What you need to do :: For the entries below, report the number of lines containing "beside", without any other content.

Provided entries ::
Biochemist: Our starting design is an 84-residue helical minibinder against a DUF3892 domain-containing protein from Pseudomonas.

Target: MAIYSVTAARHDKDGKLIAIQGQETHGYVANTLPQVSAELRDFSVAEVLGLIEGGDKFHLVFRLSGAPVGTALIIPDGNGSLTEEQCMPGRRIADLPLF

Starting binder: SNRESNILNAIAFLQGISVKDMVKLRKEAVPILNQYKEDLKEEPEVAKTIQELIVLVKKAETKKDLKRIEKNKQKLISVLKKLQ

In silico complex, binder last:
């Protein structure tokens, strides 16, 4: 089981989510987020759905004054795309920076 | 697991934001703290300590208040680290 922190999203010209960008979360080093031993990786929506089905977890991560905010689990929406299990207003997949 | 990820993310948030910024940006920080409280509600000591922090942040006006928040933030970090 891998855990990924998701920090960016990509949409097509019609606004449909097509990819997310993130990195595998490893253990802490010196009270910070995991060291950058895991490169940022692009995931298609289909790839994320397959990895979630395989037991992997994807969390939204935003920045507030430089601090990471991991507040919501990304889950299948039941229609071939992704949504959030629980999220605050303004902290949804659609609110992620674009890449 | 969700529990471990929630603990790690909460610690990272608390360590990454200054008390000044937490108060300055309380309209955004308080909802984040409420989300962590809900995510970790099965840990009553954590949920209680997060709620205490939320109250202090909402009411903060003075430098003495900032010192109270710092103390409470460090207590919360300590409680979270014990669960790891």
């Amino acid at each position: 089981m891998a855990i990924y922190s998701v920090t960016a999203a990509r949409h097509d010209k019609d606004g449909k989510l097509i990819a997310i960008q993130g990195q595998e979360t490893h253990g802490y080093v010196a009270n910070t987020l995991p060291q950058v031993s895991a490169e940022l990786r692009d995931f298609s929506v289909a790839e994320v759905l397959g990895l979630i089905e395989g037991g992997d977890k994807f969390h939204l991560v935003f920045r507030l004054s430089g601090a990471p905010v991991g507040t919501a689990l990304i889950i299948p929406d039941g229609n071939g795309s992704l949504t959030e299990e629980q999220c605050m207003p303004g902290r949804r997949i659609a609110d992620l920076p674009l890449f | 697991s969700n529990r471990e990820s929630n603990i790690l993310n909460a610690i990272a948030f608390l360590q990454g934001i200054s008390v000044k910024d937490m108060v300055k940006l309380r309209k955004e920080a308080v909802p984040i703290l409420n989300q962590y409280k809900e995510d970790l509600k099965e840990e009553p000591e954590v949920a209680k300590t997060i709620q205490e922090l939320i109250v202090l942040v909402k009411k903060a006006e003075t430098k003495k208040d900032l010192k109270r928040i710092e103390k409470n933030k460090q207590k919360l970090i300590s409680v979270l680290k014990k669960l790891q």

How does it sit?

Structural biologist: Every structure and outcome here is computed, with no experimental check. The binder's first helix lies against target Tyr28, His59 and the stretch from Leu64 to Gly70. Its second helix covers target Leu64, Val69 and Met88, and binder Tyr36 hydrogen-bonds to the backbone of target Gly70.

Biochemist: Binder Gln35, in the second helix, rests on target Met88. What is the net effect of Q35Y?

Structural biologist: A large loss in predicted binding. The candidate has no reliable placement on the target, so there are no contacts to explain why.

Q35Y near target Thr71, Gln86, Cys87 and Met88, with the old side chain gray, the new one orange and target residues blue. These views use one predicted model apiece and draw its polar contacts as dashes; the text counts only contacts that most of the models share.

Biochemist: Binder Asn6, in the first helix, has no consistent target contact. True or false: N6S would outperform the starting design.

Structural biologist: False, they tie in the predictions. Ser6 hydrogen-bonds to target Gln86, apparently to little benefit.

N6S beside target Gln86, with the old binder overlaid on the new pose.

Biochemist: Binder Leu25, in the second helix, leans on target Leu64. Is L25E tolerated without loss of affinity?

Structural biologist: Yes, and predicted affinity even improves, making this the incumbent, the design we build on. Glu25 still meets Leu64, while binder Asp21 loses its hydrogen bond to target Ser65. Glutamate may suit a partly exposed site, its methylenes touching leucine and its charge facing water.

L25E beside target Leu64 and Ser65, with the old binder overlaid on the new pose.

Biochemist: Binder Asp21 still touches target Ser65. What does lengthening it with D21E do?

Written reply :: 2